心房細動,心不全を慢性的かつ進行性の疾患として捉え,早期に治療を開始することが重要 |
Allessie氏にESC2009会場でインタビューにこたえてもらった |
■ACTIVE Iの結果をみて
ACTIVE I試験の一次エンドポイントの結果に差はつきませんでした。しかし,心房細動(AF)自体に対してどのような影響があったかというデータが示されていませんでしたので,この結果の解釈は非常に難しいと思います。
■ARBに期待された作用とその結果
ARBはAFに対して間接作用と直接作用により有効性を示すと考えられています。
心房は,スムーズかつ連続的に心室へ血液を送るために,非常に繊細で柔軟な構造をしています。一方で,このような構造のため,心房は脆弱であるともいえます。繊細で柔軟な構造のために,心拍数増大や血圧上昇などにより心室に負荷がかかり,収縮終期および拡張期の圧/容積が少しでも上昇すると,心房はすぐに拡張・伸展してしまいます。また,心房の線維化の影響も受けやすいのです。

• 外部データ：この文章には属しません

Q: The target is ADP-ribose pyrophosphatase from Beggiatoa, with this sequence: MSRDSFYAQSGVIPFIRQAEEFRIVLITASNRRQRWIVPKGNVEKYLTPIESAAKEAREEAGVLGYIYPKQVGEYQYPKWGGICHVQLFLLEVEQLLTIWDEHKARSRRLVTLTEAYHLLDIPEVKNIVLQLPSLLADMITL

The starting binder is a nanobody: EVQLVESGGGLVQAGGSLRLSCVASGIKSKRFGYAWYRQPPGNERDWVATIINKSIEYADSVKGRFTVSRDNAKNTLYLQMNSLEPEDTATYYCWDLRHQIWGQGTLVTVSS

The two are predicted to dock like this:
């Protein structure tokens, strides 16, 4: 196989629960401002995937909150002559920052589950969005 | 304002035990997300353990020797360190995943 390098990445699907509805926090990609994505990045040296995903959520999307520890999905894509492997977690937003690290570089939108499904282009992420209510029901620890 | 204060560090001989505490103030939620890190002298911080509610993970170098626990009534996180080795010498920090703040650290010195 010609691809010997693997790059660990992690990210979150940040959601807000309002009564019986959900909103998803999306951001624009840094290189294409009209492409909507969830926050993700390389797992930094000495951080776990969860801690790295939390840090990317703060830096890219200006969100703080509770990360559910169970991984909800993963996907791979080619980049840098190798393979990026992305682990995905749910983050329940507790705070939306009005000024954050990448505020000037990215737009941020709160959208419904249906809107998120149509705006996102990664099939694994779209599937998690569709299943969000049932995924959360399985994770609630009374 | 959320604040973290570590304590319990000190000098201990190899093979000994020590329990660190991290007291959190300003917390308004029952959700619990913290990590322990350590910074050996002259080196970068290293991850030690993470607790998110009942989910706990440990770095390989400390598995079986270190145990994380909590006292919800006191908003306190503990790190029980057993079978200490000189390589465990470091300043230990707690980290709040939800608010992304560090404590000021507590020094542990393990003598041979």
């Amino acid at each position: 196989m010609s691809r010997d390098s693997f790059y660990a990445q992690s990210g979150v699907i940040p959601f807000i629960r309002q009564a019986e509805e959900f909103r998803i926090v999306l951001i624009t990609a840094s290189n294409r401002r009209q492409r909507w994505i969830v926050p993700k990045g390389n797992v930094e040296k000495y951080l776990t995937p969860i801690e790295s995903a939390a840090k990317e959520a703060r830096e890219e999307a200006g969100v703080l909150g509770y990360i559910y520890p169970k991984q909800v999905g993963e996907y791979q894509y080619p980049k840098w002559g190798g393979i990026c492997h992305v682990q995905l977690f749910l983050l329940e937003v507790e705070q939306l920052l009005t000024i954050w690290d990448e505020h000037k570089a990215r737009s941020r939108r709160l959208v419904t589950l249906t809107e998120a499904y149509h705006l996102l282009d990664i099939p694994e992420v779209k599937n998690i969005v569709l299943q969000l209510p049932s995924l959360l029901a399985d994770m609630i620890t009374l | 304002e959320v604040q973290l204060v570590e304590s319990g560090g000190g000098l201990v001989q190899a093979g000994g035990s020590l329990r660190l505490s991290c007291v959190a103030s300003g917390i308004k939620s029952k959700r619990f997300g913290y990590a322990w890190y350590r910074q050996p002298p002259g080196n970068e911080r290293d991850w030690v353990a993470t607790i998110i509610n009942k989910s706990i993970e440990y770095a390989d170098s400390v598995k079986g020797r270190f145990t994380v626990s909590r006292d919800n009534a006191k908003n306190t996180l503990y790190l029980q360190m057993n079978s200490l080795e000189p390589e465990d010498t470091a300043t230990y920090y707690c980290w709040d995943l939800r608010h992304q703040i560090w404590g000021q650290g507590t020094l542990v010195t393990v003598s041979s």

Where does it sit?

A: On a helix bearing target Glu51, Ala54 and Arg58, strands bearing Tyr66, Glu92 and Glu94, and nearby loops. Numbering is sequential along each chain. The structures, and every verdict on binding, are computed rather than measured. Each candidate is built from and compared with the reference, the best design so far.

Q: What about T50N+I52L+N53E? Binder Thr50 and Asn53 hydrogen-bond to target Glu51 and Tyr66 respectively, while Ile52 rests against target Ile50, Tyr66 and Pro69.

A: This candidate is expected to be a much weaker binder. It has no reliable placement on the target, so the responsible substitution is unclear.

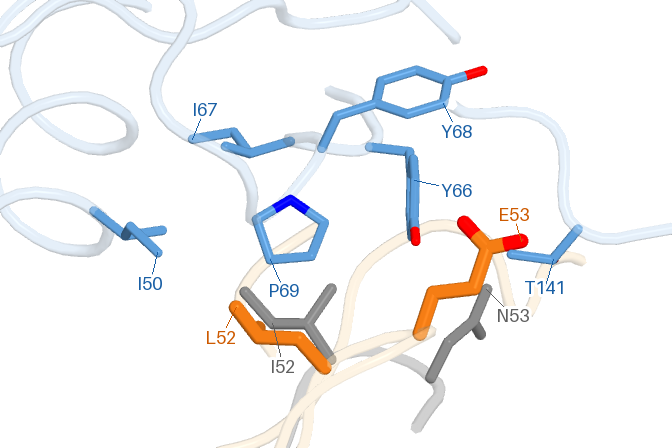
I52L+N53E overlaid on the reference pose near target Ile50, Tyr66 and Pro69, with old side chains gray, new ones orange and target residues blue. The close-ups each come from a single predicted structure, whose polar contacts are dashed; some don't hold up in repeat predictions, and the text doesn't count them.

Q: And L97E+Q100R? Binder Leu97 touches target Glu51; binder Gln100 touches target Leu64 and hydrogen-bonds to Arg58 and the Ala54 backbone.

ARBは血圧を低下させることで,心室の負荷を軽減し,収縮終期および拡張期の圧/容積の上昇を抑え,心房を保護します。これがAFに対するARBの間接作用です。また,ARBはレニン-アンジオテンシン系を遮断することで線維化を予防します。これがAFに対するARBの直接作用です。ただし,いちど線維化してしまった心房が元に戻る可能性は非常に低いと考えています。
このように,理論上,ARBはAFの一次予防において有用であると考えられています。しかし,ACTIVE Iの対象患者の多くは持続性AFあるいは永続性AFであり,ARBの有用性を示すには遅すぎたのではないでしょうか。ARBの効果を検証するのであれば,もっと早期の患者を対象に治療を開始すべきだったと思います。
■心不全による入院の減少について
発作性AF患者では,降圧によって心室負荷を軽減することで,心不全に対するベネフィットが認められたのかもしれません。しかし,イルベサルタン群とプラセボ群の降圧度の違いはわずかですので,降圧差によってすべてを説明できるとは思いません。
イルベサルタン群で,AF発作回数の減少,AF持続時間の短縮,長時間のAF発作の減少などが示され,それが心不全による入院の減少に繋がった可能性もあります。AFが数時間持続すると,心不全が発症するというのは,とても一般的なことです。しかしながら,今回,AFに関するデータが発表されませんでしたので,現時点では「なぜイルベサルタンは心不全による入院を減少させたか」という問いに明確に答えることはできません。
このような臨床試験の結果について考える際,ポジティブなベネフィットがあるかもしれないと考える一方で,楽観的になりすぎてもいけないと思います。
■RA系抑制薬の可能性
AF,心不全,およびそれらの合併症は,持続的な伸展やストレスが何年も継続した結果もたらされた慢性疾患です。これらを慢性的かつ進行性の疾患として捉え,早期に治療を開始することが重要です。これが私のメインメッセージです。
したがって,われわれはもっと早い段階で患者を見つけ出し,病態の進行を遅らせるように努力しなくてはいけません。ACE阻害薬やARBは,長期にわたり心房の負荷を軽減することで,AFあるいは心不全に対し,一次予防の役割を果たすと信じています。